- **Data provided**:
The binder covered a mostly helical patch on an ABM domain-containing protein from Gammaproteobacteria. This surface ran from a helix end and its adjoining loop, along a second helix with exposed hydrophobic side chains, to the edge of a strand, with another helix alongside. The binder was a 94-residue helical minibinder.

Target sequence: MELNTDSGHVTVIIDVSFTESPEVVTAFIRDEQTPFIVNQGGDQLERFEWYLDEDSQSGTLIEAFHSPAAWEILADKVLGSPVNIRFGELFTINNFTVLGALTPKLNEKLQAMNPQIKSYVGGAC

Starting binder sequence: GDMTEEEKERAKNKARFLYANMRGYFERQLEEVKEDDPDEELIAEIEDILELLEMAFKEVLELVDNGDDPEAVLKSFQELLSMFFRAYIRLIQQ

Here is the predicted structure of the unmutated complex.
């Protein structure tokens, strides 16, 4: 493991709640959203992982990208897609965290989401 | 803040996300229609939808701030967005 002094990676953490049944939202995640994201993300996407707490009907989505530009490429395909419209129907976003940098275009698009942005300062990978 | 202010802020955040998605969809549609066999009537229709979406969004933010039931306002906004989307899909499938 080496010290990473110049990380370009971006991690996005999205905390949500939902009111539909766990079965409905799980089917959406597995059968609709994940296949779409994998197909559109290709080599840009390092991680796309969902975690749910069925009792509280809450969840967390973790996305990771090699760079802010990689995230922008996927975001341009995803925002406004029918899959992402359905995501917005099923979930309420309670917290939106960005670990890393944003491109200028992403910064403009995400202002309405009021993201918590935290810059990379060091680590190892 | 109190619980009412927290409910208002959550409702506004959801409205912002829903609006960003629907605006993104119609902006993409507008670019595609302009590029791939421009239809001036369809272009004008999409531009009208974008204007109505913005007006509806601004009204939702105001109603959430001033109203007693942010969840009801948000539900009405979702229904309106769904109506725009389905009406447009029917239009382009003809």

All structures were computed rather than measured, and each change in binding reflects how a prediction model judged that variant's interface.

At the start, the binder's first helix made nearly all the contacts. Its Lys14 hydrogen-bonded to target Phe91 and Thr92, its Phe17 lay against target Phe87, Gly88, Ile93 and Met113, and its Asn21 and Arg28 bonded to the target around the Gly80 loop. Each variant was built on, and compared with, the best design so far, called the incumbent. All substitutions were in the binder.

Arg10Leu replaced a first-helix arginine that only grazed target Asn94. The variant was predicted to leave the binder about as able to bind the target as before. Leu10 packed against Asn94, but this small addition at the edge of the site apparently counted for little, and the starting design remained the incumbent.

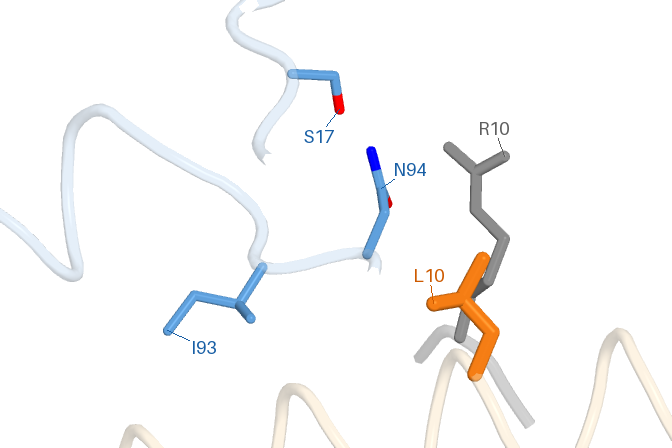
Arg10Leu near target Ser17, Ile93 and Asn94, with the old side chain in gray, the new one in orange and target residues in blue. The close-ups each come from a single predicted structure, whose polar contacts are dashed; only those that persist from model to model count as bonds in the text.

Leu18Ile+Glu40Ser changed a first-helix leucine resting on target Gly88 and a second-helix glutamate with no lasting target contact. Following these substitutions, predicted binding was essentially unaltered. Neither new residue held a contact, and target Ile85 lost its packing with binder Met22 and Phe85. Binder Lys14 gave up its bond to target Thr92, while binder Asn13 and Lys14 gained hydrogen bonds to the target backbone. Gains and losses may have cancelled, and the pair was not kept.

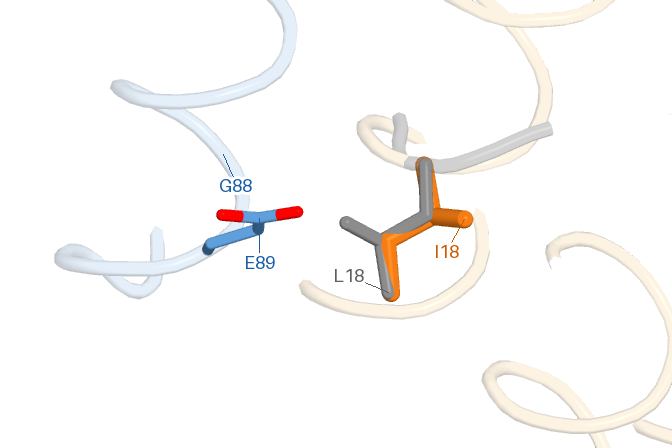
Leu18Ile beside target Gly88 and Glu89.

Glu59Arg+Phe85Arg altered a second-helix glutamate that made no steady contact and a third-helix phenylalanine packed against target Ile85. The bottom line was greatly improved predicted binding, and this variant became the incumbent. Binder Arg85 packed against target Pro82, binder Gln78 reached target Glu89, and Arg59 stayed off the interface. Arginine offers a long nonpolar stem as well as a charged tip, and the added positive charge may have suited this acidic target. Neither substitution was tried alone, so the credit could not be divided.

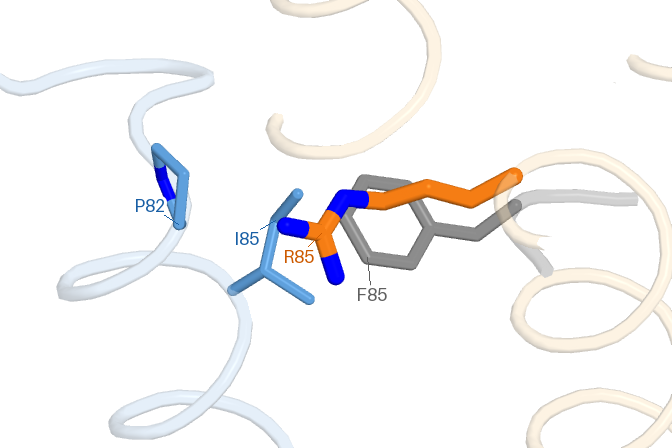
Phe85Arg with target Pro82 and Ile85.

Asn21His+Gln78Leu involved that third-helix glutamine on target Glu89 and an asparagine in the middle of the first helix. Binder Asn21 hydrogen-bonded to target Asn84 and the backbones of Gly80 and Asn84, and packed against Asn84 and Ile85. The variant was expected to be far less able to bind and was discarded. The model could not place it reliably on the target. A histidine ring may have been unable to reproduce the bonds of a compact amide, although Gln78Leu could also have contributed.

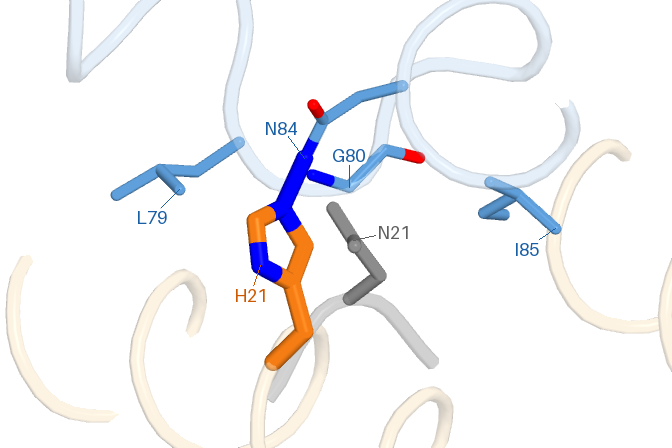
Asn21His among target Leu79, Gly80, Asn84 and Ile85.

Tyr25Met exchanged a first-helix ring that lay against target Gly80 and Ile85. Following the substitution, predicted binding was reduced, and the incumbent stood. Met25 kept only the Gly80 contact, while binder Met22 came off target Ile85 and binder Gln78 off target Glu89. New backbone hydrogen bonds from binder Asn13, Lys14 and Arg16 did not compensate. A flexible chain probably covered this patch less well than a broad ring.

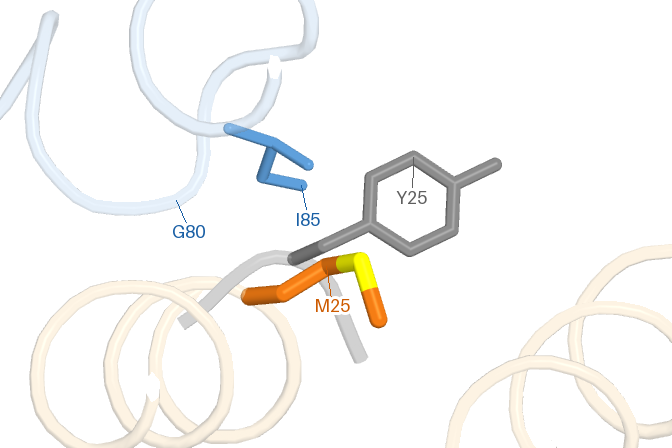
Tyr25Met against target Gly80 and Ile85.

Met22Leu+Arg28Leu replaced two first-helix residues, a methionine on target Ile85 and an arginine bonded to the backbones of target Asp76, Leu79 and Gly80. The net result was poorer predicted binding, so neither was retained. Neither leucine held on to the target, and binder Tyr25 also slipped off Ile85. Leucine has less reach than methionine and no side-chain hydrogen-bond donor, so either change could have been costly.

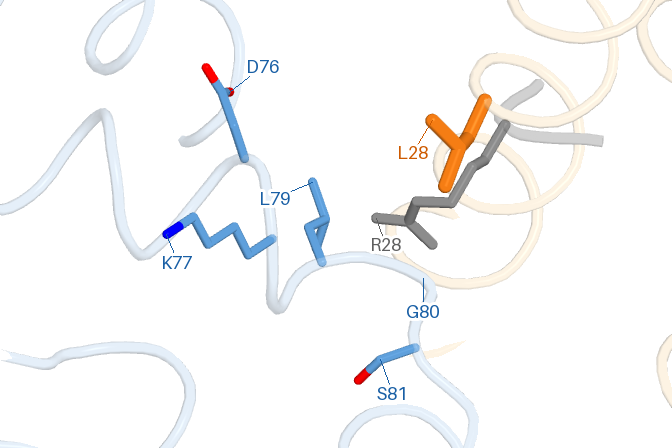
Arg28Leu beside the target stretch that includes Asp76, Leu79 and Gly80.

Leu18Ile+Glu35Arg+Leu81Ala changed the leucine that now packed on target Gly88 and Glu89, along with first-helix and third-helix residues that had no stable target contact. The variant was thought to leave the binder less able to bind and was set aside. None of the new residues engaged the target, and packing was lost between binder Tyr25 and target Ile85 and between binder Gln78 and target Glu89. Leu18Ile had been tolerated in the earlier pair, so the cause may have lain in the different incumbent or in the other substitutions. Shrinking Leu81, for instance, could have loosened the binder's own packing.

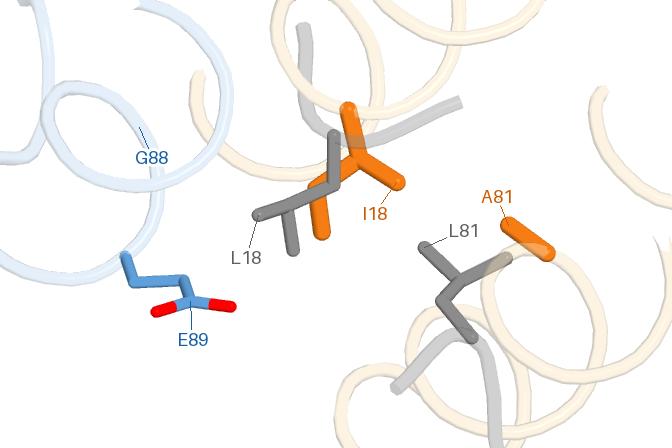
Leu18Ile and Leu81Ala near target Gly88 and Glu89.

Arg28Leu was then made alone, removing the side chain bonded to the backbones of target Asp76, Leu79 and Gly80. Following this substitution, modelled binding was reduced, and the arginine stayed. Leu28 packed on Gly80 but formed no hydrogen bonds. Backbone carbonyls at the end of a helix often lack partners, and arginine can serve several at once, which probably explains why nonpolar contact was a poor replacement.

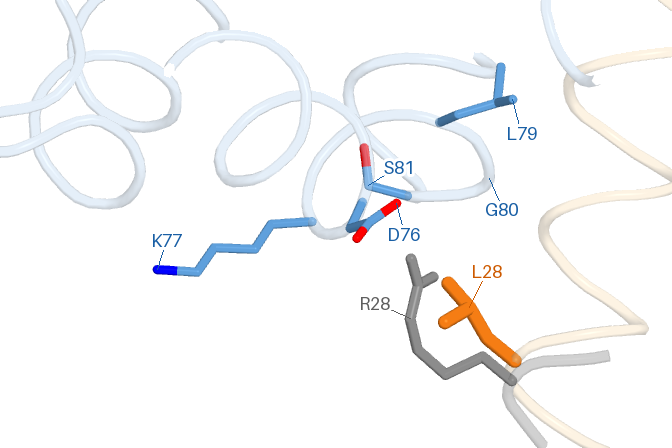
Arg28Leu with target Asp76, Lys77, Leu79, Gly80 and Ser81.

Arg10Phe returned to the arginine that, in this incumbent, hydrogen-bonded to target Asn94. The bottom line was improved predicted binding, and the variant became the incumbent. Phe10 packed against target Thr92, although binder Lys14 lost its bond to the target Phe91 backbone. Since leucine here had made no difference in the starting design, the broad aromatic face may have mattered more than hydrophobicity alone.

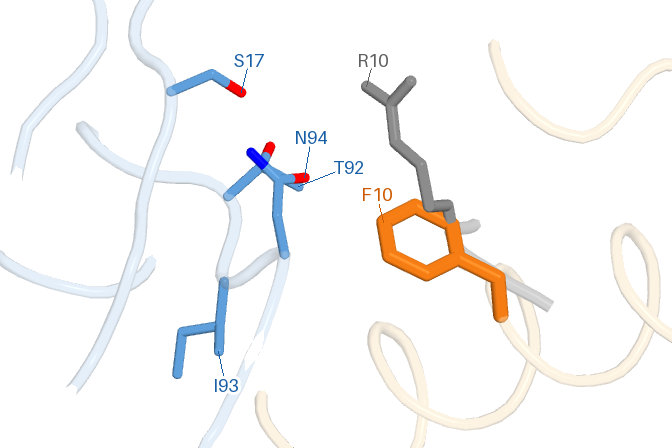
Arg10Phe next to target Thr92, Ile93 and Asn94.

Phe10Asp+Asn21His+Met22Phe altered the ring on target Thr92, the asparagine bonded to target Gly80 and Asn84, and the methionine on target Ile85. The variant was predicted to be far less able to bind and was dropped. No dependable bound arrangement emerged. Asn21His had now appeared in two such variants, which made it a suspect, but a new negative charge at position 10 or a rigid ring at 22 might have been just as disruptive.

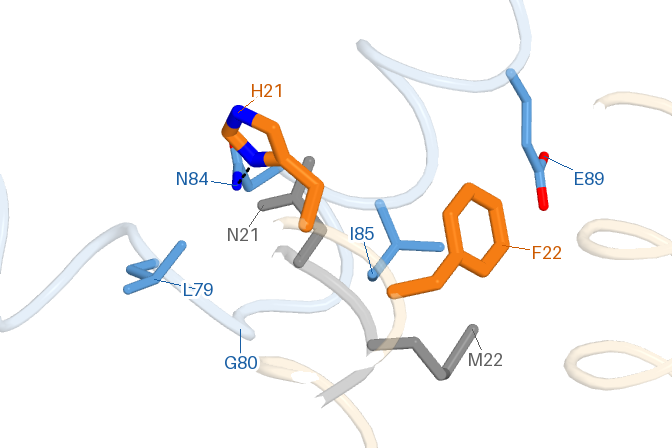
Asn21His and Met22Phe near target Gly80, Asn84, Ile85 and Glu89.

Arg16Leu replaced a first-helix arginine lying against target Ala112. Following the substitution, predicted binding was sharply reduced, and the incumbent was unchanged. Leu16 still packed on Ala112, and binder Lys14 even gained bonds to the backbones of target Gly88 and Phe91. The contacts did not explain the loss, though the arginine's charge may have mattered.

- **The problem**:
Only the lines from the first line of the records through the line containing "Here is the" should be repeated, exactly as they appear.

- **Answer to this problem**:
The binder covered a mostly helical patch on an ABM domain-containing protein from Gammaproteobacteria. This surface ran from a helix end and its adjoining loop, along a second helix with exposed hydrophobic side chains, to the edge of a strand, with another helix alongside. The binder was a 94-residue helical minibinder.

Target sequence: MELNTDSGHVTVIIDVSFTESPEVVTAFIRDEQTPFIVNQGGDQLERFEWYLDEDSQSGTLIEAFHSPAAWEILADKVLGSPVNIRFGELFTINNFTVLGALTPKLNEKLQAMNPQIKSYVGGAC

Starting binder sequence: GDMTEEEKERAKNKARFLYANMRGYFERQLEEVKEDDPDEELIAEIEDILELLEMAFKEVLELVDNGDDPEAVLKSFQELLSMFFRAYIRLIQQ

Here is the predicted structure of the unmutated complex.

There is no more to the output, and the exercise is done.